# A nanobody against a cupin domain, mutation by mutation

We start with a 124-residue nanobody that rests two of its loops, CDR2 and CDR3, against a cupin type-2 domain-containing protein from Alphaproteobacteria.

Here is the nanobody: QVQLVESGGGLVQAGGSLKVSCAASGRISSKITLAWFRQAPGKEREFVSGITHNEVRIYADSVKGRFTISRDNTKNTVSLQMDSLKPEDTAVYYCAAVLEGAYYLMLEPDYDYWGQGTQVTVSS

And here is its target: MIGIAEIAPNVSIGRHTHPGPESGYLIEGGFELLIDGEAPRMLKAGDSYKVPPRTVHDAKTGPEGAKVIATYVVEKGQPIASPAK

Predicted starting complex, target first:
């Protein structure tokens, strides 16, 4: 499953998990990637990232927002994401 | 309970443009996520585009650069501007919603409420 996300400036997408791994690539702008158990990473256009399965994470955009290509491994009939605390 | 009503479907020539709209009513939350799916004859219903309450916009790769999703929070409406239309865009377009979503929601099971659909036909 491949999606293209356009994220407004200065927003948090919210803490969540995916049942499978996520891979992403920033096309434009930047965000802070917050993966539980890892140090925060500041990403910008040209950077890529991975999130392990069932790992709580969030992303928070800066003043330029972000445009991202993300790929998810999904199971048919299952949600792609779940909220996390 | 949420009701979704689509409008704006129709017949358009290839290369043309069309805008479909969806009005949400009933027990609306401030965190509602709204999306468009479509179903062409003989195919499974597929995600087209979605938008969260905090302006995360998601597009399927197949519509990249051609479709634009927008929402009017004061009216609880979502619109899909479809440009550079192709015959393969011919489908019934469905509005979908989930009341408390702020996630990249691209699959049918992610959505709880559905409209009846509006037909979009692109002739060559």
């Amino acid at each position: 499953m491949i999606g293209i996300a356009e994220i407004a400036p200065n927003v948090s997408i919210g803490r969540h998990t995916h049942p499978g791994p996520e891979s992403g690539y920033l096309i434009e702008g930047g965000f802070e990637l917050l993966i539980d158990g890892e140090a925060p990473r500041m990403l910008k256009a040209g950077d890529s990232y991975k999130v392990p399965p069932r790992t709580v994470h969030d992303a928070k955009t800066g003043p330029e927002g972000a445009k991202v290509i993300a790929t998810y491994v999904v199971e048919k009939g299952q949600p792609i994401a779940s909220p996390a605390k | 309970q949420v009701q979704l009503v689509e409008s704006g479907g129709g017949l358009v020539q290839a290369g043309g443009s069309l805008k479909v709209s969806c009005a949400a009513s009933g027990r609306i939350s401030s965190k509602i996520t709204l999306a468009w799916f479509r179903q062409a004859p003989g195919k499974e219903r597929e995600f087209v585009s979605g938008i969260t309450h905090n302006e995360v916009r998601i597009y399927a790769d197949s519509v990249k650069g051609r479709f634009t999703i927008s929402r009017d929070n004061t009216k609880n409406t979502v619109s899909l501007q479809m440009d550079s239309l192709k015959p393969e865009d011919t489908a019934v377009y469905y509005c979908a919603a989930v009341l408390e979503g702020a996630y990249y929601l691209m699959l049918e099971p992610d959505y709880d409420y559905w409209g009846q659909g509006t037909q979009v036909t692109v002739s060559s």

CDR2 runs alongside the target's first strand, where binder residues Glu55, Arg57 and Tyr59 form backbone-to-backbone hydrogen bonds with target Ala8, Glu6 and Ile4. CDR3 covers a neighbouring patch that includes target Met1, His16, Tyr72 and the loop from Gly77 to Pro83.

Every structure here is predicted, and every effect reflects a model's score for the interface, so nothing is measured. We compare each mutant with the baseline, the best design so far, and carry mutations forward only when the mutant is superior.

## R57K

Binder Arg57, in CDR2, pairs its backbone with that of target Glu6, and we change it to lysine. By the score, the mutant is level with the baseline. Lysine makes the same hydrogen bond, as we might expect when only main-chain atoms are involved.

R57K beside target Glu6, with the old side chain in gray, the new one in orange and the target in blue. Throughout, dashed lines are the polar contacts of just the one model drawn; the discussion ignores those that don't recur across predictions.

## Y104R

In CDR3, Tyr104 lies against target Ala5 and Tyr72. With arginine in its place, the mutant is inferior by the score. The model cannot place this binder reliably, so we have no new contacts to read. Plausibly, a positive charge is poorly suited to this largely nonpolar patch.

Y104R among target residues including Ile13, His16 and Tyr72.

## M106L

========

» **Action item**
Take every line from the records that holds "model" and copy it down.

» **Exercise result**
Every structure here is predicted, and every effect reflects a model's score for the interface, so nothing is measured. We compare each mutant with the baseline, the best design so far, and carry mutations forward only when the mutant is superior.
R57K beside target Glu6, with the old side chain in gray, the new one in orange and the target in blue. Throughout, dashed lines are the polar contacts of just the one model drawn; the discussion ignores those that don't recur across predictions.
In CDR3, Tyr104 lies against target Ala5 and Tyr72. With arginine in its place, the mutant is inferior by the score. The model cannot place this binder reliably, so we have no new contacts to read. Plausibly, a positive charge is poorly suited to this largely nonpolar patch.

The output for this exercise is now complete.